- Location in Uinta County and the state of Wyoming
- Lonetree, Wyoming Location in the United States
- Coordinates: 41°2′9″N 110°9′44″W﻿ / ﻿41.03583°N 110.16222°W
- Country: United States
- State: Wyoming
- County: Uinta

Area
- • Total: 45.6 sq mi (118.2 km^{2})
- • Land: 45.6 sq mi (118.1 km^{2})
- • Water: 0.039 sq mi (0.1 km^{2})
- Elevation: 7,556 ft (2,303 m)

Population (2010)
- • Total: 49
- • Density: 1.1/sq mi (0.41/km^{2})
- Time zone: UTC-7 (Mountain (MST))
- • Summer (DST): UTC-6 (MDT)
- ZIP code: 82936
- Area code: 307
- FIPS code: 56-47370
- GNIS feature ID: 1601095

= Lonetree, Wyoming =

Census-designated place in Uinta County, Wyoming, United States

Lonetree is a census-designated place (CDP) in Uinta County, Wyoming, United States. The population was 49 at the 2010 census.

==Geography==
Lonetree is located at (41.035734, -110.162226).

According to the United States Census Bureau, the CDP has a total area of 45.6 square miles (118.2 km^{2}), of which 45.6 square miles (118.1 km^{2}) is land and 0.04 square mile (0.1 km^{2}) (0.04%) is water.

==Demographics==
As of the census of 2000, there were 61 people, 16 households, and 15 families residing in the CDP. The population density was 1.3 people per square mile (0.5/km^{2}). There were 25 housing units at an average density of 0.5/sq mi (0.2/km^{2}). The racial makeup of the CDP was 100.00% White.

There were 16 households, out of which 50.0% had children under the age of 18 living with them, 81.3% were married couples living together, 6.3% had a female householder with no husband present, and 6.3% were non-families. No households were made up of individuals, and none had someone living alone who was 65 years of age or older. The average household size was 3.81 and the average family size was 3.93.
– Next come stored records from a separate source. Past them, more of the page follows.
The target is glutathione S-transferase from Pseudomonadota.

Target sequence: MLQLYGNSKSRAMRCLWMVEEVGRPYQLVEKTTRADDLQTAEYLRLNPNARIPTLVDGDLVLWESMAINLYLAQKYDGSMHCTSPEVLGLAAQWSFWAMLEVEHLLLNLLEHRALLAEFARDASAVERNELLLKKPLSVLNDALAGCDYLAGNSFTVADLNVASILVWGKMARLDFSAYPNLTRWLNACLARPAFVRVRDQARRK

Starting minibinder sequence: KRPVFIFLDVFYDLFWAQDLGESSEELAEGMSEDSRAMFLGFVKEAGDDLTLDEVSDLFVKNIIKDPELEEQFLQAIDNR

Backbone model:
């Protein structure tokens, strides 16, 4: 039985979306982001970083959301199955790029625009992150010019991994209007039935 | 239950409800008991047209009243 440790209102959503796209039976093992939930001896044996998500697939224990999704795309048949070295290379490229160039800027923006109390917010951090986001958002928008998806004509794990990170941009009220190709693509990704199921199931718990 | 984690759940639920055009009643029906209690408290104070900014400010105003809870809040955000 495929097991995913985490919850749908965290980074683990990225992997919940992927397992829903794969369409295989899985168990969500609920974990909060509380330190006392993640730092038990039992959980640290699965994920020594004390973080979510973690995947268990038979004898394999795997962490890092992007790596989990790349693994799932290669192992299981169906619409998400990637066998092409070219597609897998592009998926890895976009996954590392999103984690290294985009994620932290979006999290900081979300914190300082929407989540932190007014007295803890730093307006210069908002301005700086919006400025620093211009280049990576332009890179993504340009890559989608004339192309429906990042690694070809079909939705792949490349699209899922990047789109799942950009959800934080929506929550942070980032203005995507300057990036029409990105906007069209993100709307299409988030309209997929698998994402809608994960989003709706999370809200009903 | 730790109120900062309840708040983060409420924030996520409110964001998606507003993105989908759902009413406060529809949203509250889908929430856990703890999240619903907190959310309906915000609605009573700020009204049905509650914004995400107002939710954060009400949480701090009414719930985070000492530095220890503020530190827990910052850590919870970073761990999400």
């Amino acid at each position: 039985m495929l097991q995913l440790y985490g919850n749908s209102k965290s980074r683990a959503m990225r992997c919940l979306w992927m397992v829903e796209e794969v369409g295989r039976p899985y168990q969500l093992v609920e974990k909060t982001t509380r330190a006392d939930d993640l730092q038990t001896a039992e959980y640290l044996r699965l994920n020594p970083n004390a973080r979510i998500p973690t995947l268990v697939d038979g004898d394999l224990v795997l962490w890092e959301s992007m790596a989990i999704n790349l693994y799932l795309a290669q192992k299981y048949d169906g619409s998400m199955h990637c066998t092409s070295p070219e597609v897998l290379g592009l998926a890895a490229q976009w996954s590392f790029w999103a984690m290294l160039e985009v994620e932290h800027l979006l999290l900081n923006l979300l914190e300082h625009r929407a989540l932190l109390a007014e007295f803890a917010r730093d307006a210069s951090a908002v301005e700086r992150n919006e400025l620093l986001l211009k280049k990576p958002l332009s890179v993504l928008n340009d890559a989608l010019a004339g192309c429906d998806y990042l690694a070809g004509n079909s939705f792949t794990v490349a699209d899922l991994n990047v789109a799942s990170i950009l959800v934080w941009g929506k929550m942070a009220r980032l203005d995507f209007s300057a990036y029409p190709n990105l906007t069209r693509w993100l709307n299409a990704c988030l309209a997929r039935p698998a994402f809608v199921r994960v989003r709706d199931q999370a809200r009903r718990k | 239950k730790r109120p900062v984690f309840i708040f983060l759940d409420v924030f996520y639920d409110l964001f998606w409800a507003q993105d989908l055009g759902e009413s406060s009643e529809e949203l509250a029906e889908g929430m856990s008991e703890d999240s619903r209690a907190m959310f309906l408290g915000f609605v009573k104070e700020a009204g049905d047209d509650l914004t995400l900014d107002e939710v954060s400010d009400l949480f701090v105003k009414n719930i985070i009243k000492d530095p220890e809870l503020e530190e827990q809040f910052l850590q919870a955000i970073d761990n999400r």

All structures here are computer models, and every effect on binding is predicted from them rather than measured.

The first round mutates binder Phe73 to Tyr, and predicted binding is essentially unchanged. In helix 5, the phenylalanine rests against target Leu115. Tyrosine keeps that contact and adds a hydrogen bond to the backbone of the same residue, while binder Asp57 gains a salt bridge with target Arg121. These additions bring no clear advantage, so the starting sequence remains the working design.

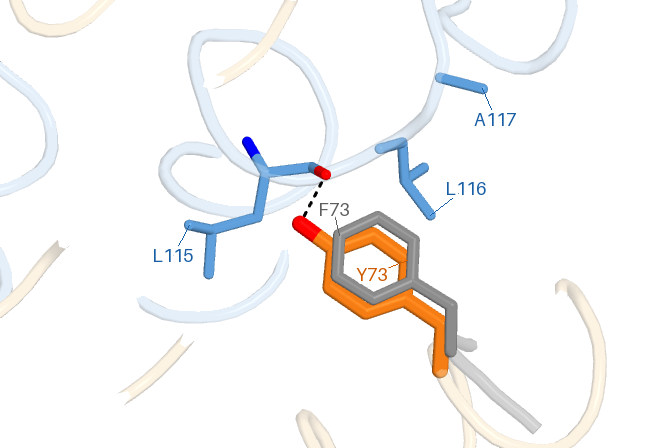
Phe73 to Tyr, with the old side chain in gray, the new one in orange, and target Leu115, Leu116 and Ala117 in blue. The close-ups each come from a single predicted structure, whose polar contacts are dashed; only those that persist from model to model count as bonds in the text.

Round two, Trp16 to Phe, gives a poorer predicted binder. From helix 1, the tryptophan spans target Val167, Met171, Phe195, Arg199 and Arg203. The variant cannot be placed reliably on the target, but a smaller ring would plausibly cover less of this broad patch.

In the CDP, the population was spread out, with 41.0% under the age of 18, 11.5% from 18 to 24, 19.7% from 25 to 44, 14.8% from 45 to 64, and 13.1% who were 65 years of age or older. The median age was 23 years. For every 100 females, there were 117.9 males. For every 100 females age 18 and over, there were 100.0 males.

The median income for a household in the CDP was $33,125, and the median income for a family was $33,125. Males had a median income of $28,125 versus $18,750 for females. The per capita income for the CDP was $8,788. There were 11.1% of families and 8.6% of the population living below the poverty line, including 13.2% of under eighteens and none of those over 64.

==Education==
Public education in the community of Lonetree is provided by Uinta County School District #4. The district operates four campuses - Mountain View Elementary School (grades K-2), Fort Bridger Elementary School (grades 3–4), Mountain View Middle School (grades 5–8), and Mountain View High School (grades 9–12).